After an eternity the bus crossed over past that wonderful Colorful Colorado sign, and I realized I’d survived another climbing trip back into my home, and that I was going home again, and alive, and it was the end of summer, and the beginning of something.

I’ve slipped back into my 9-5 world, which is fine. I pay the bills and eat good food and have a roof over my head and I get to climb frequently and get to taste that feeling. We’ve got the Black Canyon here, our own Yosemite, even better in some ways, less crowded, more wilderness, and more pristine. A place that if even for a day, the mind and body can forget the troubles of flesh and indulge in the magic that is called rock climbing.

I’ve learned a thing or two about what I want out of love. I want what Normita and Mark have, I want the desires of flesh to be met, but to have that happen also with love and not lust. I can’t slip and give into the desires without it.

A couple months after returning Dave, another kindred spirit and mountain guide passed through Gunnison staying on my couch. Dave spends a great deal of time in the mountain climbing consciousness: months on Denali, the highest mountain in the U.S up in Alaska, and countless days on the rock in various Western States. Over a beer we talked about what mountain guys who are much softer on the inside than the outside talk about: climbing, the desire for home, and of course love. He’d met a woman that weaved into his intricate and delicate climbing life.

“You know,” he said. “Women are the greatest thing on this planet.”

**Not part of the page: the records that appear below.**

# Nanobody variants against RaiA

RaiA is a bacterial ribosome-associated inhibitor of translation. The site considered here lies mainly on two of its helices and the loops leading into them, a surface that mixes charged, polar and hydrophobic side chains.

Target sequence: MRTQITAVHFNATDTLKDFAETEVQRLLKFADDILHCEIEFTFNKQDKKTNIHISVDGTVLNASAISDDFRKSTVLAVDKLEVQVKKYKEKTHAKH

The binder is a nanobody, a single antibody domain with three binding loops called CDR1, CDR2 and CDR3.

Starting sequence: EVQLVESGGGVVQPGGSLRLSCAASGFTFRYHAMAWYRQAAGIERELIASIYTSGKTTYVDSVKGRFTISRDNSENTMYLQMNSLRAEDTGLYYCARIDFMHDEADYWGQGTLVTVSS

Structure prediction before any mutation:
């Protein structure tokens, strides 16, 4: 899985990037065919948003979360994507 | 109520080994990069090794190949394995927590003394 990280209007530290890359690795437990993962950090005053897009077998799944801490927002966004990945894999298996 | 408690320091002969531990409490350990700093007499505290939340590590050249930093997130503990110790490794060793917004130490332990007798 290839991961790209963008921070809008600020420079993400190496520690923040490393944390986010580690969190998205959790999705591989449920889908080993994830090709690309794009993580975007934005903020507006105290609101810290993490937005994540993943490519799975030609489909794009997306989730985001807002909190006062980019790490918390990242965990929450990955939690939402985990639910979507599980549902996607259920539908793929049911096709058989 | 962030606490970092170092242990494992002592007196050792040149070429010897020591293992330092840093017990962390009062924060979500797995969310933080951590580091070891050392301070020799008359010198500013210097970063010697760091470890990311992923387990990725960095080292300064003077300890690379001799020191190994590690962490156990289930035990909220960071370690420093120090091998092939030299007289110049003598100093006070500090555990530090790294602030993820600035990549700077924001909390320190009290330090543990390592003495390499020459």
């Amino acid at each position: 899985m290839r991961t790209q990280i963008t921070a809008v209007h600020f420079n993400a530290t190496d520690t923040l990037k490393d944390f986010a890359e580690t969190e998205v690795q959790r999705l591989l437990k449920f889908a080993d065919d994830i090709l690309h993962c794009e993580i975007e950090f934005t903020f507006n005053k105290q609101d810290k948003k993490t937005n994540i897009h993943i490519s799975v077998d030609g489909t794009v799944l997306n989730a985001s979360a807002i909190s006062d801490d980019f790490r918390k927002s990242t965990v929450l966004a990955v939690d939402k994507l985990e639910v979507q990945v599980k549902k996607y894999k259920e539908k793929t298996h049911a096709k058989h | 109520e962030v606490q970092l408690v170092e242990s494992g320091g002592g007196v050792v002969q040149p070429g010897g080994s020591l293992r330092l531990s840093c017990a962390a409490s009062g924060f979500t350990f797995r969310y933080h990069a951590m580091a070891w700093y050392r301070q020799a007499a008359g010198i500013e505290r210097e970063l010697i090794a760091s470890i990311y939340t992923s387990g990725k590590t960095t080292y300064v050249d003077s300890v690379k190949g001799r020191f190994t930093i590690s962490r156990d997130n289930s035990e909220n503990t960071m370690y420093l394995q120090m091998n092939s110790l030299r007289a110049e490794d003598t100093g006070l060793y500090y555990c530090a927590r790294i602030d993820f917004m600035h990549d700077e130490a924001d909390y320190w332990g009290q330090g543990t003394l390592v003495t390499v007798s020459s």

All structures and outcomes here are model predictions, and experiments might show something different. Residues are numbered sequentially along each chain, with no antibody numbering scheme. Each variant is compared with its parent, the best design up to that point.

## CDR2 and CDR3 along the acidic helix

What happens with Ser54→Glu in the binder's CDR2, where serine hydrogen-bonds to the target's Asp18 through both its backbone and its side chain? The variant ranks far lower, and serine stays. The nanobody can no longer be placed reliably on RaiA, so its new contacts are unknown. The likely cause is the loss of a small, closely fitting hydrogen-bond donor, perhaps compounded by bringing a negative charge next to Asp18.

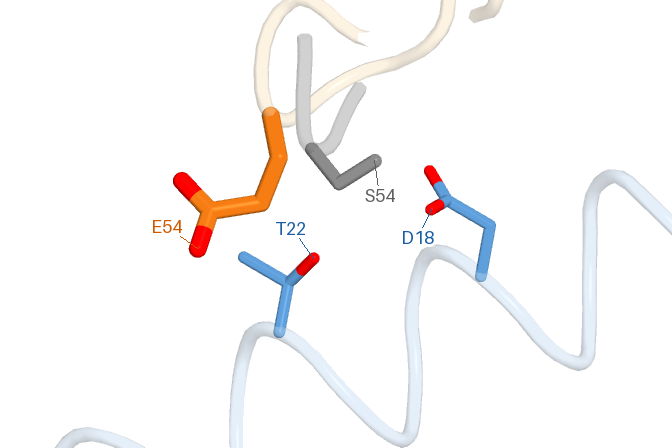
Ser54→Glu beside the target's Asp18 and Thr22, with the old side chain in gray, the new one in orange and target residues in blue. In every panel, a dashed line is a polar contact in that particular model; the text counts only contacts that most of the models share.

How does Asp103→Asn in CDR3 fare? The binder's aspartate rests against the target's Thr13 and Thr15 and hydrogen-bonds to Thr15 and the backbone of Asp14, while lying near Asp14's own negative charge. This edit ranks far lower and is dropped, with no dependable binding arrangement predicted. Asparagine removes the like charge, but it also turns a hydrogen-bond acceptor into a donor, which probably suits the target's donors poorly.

I imagined Dave as a mystic searcher, like many climbers are and all human beings have the potential to be. He’s seen the freedom on a thousand days in mountain environments that many of us only glimpse in television commercials and in the pages of National Geographic. He’s been to the mountaintop and that was his gem to share to the valley below.

I thought about what he had to say, and I hoped on his next visit, that I would have a woman in my life to tell him all about.